My muse is fickle.
Ever since I was very small, I worked with inspiration. I would hear a voice in my head whisper a poem to me, and I would write it down. My history of creation was always an inconsistent one, but by the time I was half-way through high school, I had over 200 poems written. Granted, half of them were your typical angsty teenager fare—I want to say a good 50 involve cigarettes or roses as a motif…don’t judge me—but they helped me develop my style. Of course, this all depended on whether inspiration hit at all.
As of late, I’ve been trying to force myself to create daily, whether I work on my short story, write a single line of a poem, some character dialogue, a love letter, or anything. The brain is a muscle, and it can only really channel my muse when the blood is pumping. Despite my best efforts, sometimes I will be either too busy out in the world or pre-occupied reblogging my life away on Tumblr. That doesn’t mean I’m not chiding myself for not writing—the days I don’t create—I try and make up for it double the next morning or I grumble to myself, brew some green tea, and try to suck up the fact that I wasted a day.

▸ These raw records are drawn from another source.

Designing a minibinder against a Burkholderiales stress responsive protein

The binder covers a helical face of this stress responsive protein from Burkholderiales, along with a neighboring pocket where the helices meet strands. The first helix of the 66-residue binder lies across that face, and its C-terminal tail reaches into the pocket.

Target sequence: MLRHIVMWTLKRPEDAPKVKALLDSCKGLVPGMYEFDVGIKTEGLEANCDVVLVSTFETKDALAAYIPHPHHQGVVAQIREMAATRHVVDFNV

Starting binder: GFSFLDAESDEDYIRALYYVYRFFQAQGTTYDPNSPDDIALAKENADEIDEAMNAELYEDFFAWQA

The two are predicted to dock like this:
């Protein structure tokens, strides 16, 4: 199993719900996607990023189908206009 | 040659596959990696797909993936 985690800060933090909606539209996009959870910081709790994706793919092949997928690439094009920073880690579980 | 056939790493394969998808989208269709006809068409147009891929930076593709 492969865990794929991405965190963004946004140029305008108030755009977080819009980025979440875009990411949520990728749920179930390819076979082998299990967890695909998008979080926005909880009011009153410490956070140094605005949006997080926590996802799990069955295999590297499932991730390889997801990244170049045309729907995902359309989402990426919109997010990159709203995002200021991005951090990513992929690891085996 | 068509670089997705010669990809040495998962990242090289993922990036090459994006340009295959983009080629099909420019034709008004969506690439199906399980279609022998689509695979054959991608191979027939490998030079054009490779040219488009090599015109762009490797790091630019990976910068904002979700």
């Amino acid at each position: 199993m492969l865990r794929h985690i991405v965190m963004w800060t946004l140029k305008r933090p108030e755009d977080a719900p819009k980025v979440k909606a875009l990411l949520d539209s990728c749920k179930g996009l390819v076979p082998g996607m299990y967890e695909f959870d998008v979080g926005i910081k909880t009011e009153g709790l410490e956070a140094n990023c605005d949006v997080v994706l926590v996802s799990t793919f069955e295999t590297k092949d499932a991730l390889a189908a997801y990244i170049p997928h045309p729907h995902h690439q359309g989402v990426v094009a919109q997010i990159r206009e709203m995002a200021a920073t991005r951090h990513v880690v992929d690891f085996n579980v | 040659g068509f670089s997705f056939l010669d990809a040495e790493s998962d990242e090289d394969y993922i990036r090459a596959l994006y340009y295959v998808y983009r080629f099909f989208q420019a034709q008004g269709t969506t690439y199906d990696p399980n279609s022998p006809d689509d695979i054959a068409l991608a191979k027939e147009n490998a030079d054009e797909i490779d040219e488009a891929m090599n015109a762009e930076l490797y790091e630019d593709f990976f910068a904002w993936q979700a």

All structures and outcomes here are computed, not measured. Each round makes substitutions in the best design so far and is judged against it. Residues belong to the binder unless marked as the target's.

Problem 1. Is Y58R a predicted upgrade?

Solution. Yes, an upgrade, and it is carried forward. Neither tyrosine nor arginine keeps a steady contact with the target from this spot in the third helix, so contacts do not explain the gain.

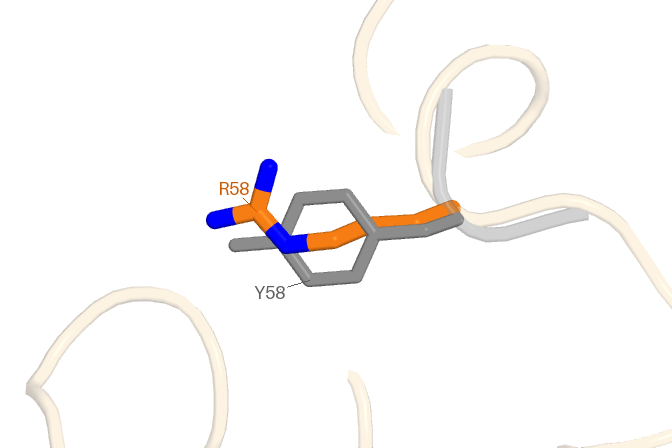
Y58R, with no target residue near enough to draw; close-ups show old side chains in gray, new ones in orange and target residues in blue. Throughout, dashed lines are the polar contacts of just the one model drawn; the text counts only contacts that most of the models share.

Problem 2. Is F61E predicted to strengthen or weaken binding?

Last semester, during the last meeting of NYU’s Poetry Club, I took my writers to the famous Poet’s House on the Hudson River. The sun was streaming through clear windows, the setting was intimate, the poetry collection was expansive; I’m hard-pressed to think of a nicer afternoon, despite the long walk from the station. To mark the occasion, we brought in Loren Kleinman, a poet and writer with a large social media following. She told us, amidst readings and critiques and laughter, that whenever we are not writing, we are thinking about writing.

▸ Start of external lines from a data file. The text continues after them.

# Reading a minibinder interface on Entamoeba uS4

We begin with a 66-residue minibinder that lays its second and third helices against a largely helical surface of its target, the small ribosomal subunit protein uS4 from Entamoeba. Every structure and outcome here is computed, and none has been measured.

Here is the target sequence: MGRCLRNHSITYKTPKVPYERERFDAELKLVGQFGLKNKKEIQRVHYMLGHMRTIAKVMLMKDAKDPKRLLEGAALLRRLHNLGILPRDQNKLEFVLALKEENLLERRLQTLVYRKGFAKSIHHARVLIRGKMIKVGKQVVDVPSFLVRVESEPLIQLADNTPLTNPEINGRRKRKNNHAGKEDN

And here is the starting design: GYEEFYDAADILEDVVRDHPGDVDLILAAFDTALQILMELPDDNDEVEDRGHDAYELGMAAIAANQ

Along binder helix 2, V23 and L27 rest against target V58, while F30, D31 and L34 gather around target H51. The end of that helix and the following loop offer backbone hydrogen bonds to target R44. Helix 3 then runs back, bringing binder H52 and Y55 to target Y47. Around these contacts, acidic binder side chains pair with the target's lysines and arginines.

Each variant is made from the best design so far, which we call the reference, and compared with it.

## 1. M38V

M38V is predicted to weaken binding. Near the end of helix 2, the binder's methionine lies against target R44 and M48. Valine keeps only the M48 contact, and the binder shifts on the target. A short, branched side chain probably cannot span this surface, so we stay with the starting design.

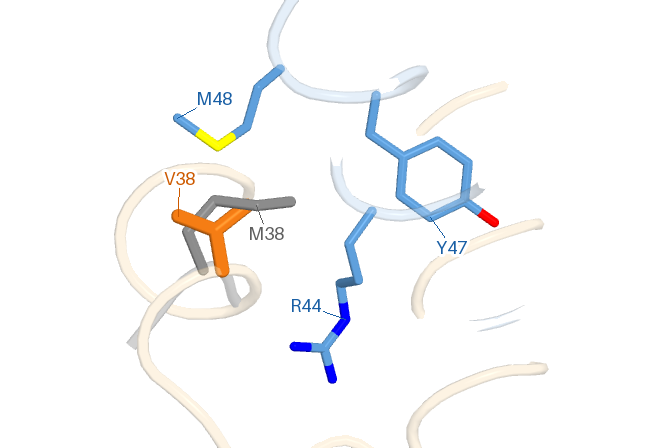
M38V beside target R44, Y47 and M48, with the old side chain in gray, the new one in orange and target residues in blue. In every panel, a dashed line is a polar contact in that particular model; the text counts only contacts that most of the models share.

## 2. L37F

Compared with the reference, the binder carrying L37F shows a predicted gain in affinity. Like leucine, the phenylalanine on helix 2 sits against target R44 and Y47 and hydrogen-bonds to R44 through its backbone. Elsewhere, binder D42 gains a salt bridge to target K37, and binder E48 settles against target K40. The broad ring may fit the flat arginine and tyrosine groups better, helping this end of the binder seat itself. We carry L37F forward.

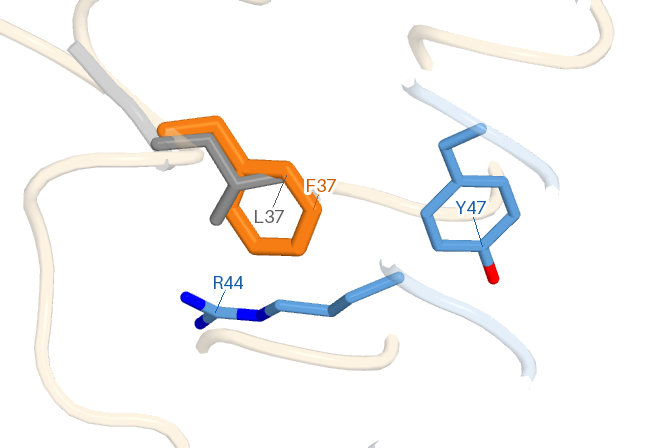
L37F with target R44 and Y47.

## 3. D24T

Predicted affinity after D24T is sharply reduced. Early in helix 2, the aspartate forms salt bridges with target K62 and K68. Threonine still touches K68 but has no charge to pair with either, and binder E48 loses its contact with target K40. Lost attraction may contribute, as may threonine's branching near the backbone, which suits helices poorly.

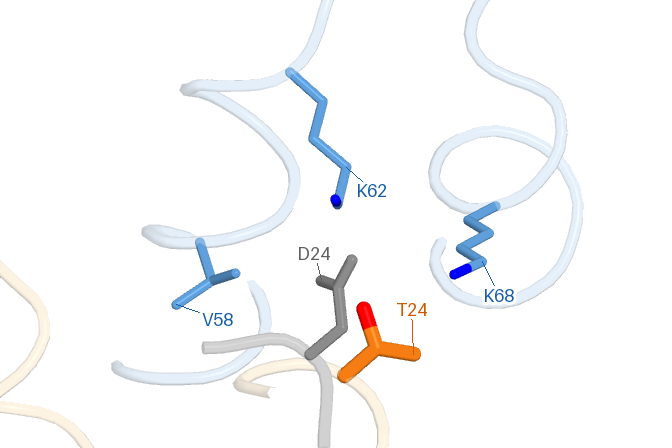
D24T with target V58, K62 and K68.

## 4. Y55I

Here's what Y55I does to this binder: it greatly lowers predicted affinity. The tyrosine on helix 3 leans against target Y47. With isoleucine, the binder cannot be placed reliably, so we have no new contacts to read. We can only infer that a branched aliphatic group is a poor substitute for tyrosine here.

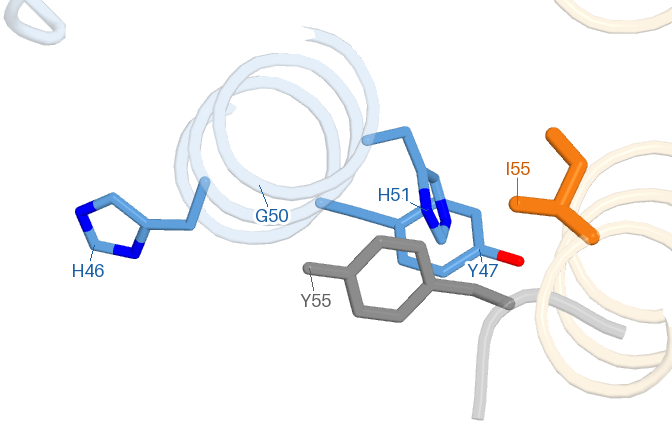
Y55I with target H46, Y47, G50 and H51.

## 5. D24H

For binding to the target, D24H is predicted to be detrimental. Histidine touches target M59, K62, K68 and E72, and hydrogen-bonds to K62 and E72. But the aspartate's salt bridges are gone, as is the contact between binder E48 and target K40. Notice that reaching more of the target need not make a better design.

It’s true; the job is 24/7, and that’s exhausting, but the mind of an artist is an extraordinary machine (any Fiona Apple fans out there? No? Just me?), pumping the brain full of fumes and laughing gas and oxygen and the same damn command: create, create, create! Whether we answer the call is another matter altogether.
I’m here to tell you, all of you who have been blessed and cursed with the inclination to create, that it’s okay to plan on creating and then not coming through. It’s okay to write down your ideas and feel tired. It’s okay to take a day off creation, no matter how pestering your muse is. It's okay to not be able to channel anything, or to create something less than satisfying. It's all improvements, all steps toward a "Eureka" moment.
This week, The Odyssey at NYU takes you inside the mind of the artist and the little pleasures they cultivate to stay sane: walking by a lemonade stand, looking at sunflowers on a subpar day, and the troubling promise of “forevers.” Lofty high art aside, we remind you that getting lost in your mind is okay as long as you stay awake to what’s going on in this world: interns are still going unpaid and grumbling while they get coffee, Millennials aren’t as informed as they could be, and society still cannot accept that women have nipples.
My point is the following: when you’re not creating, look at the world around you. Learn, inform yourself, arm yourselves with knowledge. With the mind in constant motion, your muse can’t help but come forth, and your creations will not only be beautiful, but meaningful.
Thank you for coming to us, whether to entertain or inform yourself. And remember, with our art and with our choices, we can be a generation that truly brings a positive change. So create, friends! Just don’t exhaust those beautiful brains; sometimes a micronap is necessary, no matter how much you think you don’t need it.